Mit schnellem Schritt versuchte ich so schnell wie möglich diese Hölle zu verlassen.
,,He Gold!", rief jemand. Ich hasse meinen Namen. Tagtäglich erinnert er mich an mein früheres Leben. An meine Vergangenheit. Ich blieb aber gar nicht stehen sondern ging weiter.
,,Jetzt warte mal!" Ich blieb auf der Stelle stehen und wartete auf meine dehmütigung. ,,Wow, wo ist denn das hübsche Mädchen von früher hin.", lachte der Typ. ,,Du warst das heißeste Mädchen auf der Schule. Junge, junge.", sagte er. Danke für die Erinnerung.
,,Sag mal erkennst du mich nicht?", fragte der Typ jetzt. Ich drehte mich um und sah ihm in die strahlend blauen Augen. Irgendwoher kam er mir bekannt vor. ,,Ich bins Maik.", stellte er sich vor. Ich zuckte mit den Schultern. Dann ließ ich ihn stehen, bevor die Pointe von seiner verarsche kam. Maik ging aber weiter neben mir her.

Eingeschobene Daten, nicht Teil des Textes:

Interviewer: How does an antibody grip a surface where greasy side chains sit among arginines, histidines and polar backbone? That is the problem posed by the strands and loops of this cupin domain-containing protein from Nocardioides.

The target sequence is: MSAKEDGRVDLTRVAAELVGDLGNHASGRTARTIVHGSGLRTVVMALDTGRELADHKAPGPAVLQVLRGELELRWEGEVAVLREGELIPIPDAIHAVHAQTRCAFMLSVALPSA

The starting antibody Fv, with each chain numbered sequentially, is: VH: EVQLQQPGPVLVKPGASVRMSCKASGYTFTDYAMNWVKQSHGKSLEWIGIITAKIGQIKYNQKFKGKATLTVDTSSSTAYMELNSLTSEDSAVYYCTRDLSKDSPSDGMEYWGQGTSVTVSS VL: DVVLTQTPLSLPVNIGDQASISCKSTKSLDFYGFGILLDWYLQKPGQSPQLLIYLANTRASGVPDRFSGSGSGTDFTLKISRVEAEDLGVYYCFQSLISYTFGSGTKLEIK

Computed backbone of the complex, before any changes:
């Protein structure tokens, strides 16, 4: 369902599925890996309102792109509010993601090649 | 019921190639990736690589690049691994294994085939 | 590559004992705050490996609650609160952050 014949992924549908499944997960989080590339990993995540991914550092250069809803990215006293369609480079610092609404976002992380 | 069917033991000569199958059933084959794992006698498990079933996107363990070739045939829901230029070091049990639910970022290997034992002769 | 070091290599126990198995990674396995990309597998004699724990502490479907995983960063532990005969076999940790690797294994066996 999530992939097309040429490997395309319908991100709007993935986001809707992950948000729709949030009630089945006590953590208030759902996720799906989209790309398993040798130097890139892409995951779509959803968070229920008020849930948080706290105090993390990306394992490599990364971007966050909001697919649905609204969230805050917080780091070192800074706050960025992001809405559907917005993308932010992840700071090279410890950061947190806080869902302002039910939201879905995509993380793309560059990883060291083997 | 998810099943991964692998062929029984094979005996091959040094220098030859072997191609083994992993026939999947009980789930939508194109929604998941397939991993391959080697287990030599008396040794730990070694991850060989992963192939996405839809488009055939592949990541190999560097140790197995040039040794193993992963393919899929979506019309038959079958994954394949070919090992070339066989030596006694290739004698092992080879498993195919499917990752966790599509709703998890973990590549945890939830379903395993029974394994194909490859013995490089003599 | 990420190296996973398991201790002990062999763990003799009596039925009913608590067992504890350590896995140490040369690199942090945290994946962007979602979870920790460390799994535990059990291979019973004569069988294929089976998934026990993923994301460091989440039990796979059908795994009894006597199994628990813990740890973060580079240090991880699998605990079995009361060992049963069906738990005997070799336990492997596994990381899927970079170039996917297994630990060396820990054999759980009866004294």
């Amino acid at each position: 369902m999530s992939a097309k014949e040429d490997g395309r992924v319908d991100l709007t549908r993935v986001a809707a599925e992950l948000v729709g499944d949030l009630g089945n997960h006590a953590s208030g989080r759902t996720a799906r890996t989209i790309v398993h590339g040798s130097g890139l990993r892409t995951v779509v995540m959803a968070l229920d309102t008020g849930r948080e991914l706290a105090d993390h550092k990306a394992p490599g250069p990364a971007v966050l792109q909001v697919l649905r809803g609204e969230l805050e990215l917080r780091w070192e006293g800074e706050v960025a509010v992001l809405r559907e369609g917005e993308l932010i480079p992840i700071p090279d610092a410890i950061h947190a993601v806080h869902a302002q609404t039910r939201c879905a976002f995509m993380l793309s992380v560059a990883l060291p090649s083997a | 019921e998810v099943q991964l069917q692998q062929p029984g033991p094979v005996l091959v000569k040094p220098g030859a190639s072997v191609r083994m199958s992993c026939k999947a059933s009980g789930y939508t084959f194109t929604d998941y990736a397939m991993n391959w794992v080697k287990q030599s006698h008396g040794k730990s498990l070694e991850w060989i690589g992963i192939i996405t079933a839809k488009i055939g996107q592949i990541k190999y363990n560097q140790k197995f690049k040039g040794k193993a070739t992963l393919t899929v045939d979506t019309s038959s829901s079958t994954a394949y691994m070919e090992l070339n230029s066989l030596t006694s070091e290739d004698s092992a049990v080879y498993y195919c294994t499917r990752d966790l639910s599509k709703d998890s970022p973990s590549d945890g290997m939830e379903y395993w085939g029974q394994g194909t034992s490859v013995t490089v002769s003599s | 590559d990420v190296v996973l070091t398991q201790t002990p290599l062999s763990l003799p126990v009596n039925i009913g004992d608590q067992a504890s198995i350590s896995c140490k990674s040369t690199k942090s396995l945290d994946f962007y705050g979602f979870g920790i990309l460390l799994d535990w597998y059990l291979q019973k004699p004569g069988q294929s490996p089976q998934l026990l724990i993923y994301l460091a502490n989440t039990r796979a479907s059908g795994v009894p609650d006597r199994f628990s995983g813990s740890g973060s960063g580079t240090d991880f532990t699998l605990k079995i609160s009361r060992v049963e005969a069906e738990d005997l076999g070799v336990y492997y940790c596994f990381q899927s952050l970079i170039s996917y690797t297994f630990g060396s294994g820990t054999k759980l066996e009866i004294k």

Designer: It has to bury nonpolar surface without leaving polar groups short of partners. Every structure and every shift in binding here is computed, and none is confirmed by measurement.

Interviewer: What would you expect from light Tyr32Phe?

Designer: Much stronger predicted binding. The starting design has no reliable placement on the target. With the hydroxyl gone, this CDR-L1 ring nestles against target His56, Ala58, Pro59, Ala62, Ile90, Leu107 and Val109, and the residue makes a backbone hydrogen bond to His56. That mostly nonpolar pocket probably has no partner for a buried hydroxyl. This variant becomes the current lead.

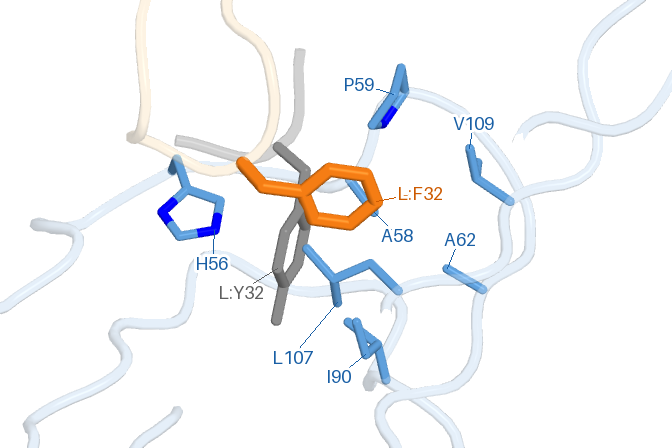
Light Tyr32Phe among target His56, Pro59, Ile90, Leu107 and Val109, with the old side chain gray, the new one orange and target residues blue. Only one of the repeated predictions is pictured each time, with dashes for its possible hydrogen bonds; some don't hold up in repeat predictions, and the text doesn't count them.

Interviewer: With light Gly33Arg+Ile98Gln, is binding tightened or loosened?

,,Ey. Was ist mit Nina passiert? Mit der Nina, mit der ich Gespensterfallen gebaut habe? Und als wir Angeln waren und du ins Wasser gefallen bist? Komm schon. Nur weil ich zwei Jahre in Deutschland war, kannst du mich doch nicht gleich vergessen.", erklärte er. Geschockt blieb ich stehen.
,,Ach sieh mal einer an. Da erinnert sich wer.", lachte er. Ich zog mein Handy heraus und tippte was ein.

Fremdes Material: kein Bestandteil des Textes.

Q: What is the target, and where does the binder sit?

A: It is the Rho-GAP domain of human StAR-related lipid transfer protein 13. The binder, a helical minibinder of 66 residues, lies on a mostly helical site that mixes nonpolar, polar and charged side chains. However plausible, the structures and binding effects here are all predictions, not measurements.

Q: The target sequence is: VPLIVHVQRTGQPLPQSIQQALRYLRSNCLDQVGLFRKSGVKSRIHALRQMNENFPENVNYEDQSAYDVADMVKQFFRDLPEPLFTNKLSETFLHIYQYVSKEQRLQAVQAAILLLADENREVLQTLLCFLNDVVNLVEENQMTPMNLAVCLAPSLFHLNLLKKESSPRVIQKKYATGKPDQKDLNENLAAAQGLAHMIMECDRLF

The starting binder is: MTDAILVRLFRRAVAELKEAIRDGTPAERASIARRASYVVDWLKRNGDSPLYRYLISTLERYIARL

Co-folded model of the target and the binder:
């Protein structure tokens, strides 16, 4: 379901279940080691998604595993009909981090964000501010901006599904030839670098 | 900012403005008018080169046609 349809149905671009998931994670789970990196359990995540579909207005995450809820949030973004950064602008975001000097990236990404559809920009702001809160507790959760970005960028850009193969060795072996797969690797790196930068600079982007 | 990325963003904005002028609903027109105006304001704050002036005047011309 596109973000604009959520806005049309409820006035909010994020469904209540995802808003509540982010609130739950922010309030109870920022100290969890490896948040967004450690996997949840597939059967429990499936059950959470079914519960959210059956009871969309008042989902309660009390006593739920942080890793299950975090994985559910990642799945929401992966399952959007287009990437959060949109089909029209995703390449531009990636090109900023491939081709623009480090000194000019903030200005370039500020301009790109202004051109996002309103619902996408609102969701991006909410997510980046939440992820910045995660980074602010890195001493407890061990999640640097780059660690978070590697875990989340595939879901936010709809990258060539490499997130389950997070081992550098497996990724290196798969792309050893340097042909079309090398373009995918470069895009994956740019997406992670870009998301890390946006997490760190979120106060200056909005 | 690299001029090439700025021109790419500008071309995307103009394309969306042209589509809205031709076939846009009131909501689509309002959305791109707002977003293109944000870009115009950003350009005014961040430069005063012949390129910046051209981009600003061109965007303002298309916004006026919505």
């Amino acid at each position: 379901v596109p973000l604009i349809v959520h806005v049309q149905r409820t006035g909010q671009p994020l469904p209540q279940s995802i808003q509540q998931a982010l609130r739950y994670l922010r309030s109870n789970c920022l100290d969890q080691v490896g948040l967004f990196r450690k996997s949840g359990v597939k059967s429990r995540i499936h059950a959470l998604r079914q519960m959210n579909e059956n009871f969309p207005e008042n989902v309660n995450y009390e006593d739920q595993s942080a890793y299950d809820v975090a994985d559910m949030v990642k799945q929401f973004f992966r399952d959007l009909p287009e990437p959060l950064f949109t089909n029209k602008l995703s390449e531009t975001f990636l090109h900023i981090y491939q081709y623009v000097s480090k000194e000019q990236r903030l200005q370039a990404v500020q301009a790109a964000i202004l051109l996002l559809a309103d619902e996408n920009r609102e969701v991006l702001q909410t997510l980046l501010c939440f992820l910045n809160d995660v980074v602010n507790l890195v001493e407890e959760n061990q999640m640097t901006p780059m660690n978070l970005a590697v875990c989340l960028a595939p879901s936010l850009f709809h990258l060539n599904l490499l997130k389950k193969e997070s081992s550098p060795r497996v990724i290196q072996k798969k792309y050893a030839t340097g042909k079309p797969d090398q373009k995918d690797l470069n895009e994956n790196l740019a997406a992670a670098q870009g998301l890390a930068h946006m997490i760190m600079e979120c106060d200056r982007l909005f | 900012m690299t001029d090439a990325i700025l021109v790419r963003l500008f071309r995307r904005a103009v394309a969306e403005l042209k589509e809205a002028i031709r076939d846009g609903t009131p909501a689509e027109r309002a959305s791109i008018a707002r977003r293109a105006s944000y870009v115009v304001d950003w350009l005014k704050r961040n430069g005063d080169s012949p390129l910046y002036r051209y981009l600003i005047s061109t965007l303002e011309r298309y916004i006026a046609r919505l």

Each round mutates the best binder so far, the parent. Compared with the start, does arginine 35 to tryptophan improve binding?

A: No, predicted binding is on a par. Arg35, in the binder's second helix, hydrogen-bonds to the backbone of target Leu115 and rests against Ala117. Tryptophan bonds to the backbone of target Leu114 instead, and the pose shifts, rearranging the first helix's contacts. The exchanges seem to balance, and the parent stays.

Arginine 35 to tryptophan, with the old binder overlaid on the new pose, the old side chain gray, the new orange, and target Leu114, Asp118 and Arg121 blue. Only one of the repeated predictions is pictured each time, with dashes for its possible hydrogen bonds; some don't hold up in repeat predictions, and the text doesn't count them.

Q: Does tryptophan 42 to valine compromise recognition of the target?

Maik? Wieso hast du nicht gesagt, dass du wieder kommst?

Ich reichte ihm mein Handy und grinste so sehr wie schon lange nicht mehr.
,,Bist du krank, oder wieso kannst du nicht sprechen?", fragte er verwirrt, als er mir das Handy wieder gab.

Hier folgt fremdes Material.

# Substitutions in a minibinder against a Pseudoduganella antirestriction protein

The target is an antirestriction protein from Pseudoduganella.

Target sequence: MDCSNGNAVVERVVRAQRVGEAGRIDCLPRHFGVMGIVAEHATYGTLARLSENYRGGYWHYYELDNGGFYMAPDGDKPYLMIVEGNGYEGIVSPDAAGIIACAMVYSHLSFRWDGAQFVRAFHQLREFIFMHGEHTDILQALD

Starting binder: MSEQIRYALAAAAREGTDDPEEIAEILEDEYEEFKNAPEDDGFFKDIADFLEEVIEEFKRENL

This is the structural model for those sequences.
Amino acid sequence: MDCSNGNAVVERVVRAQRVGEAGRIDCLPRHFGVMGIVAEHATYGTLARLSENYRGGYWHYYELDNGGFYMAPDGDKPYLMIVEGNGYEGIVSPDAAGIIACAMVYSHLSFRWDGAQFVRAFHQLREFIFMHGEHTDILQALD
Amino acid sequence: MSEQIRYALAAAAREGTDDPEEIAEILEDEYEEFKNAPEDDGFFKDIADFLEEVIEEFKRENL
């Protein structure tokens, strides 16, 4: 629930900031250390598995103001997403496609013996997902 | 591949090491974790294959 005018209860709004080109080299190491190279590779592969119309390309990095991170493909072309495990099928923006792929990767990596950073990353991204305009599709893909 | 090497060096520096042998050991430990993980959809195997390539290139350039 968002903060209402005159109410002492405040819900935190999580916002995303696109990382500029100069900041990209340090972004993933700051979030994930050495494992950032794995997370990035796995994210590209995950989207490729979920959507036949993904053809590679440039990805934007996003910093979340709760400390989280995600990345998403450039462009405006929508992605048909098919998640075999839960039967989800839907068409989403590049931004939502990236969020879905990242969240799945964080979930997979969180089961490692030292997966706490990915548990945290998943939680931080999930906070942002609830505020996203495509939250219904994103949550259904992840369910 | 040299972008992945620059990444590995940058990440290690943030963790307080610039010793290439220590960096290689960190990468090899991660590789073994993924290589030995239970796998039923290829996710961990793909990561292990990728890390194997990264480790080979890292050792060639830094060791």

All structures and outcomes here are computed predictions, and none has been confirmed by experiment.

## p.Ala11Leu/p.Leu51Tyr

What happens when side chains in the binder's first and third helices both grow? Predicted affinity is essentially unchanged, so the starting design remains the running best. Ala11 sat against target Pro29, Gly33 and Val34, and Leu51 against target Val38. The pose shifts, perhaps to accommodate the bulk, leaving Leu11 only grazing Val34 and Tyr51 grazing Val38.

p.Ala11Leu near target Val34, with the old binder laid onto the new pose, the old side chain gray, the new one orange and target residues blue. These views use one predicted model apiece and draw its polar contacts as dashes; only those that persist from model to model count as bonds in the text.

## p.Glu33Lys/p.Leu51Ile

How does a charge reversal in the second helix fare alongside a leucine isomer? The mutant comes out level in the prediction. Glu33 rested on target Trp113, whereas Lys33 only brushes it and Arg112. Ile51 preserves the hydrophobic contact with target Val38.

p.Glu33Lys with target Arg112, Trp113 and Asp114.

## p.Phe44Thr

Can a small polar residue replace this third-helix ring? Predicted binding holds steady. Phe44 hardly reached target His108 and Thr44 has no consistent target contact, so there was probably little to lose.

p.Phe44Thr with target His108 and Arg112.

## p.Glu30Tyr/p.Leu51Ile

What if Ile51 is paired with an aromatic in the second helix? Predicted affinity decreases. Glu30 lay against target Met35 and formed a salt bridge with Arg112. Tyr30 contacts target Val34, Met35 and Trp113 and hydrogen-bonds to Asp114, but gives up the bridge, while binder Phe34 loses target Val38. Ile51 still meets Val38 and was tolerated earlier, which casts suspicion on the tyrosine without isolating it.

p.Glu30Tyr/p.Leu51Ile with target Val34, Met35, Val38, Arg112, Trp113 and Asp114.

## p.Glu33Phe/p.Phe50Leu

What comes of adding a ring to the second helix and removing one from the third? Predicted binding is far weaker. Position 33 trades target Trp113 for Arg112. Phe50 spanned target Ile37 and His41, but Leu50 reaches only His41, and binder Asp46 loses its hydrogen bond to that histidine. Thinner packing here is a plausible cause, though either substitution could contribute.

Lange Geschichte. Willst du mit zu mir kommen?

,,Klar gerne."

Zusammen liefen wir zu dem Haus meiner Tante. Heute morgen kam mir der Weg länger vor.
,,Seid ihr umgezogen?", fragte Maik. Ich nickte. Das alte Haus wäre zu groß gewesen. Als ich aufschloss, kam mir direkt meine Tante entgegen.
,,Nina, wie geht's dir? Oh, du hast einen Freund mitgebracht.", sagte sie überrascht. In ihren Augen konnte man sehen dass sie überrascht war. Und sie war unglaublich froh, da sie dachte, ich hätte neue Freunde gefunden.
,,Oh Hallo. Ich bin Maik.", freundlich wie Maik war, streckte er meiner Tante die Hand hin.
,,Oh Nenn mich doch bitte Emma und fühle dich wie zuhause."
Maik sah mich verwundert an. War ja klar, er ist an meinem 15. Geburtstag gegangen. Seit dem hatten wir kaum Kontakt. Ich zog mir die ungemütlichen Schuhe aus und nahm Maiks Hand und zog ihn mit in mein Zimmer.

Da ich auf die Einrichtung scheiße, war mein Zimmer leer, bis auf ein Bett ein Kleiderschrank und einem Schreibtisch. Das einzige Accessoires was ich besaß war meine Gitarre, die mein Vater mir geschenkt hatte. Zu meinem 15. Geburtstag.
,,Ich glaube, ich habe so einiges verpasst.", flüsterte Maik und setzte sich auf mein Bett. Ich setzte mich auf mein Schreibtischstuhl und zog die Schultern hoch. Ich rede nicht gerne über meine Vergangenheit. Ich drehte mich zu meinem Schreibtisch um und schrieb auf ein Blatt, in der Wohnung sind überall Blätter für mich am liegen. Als ich fertig war, gab ich es ihm.

Das ist mein neues Leben. Entweder du akzeptierst es oder du gehst. Ich werde dir nichts erzählen.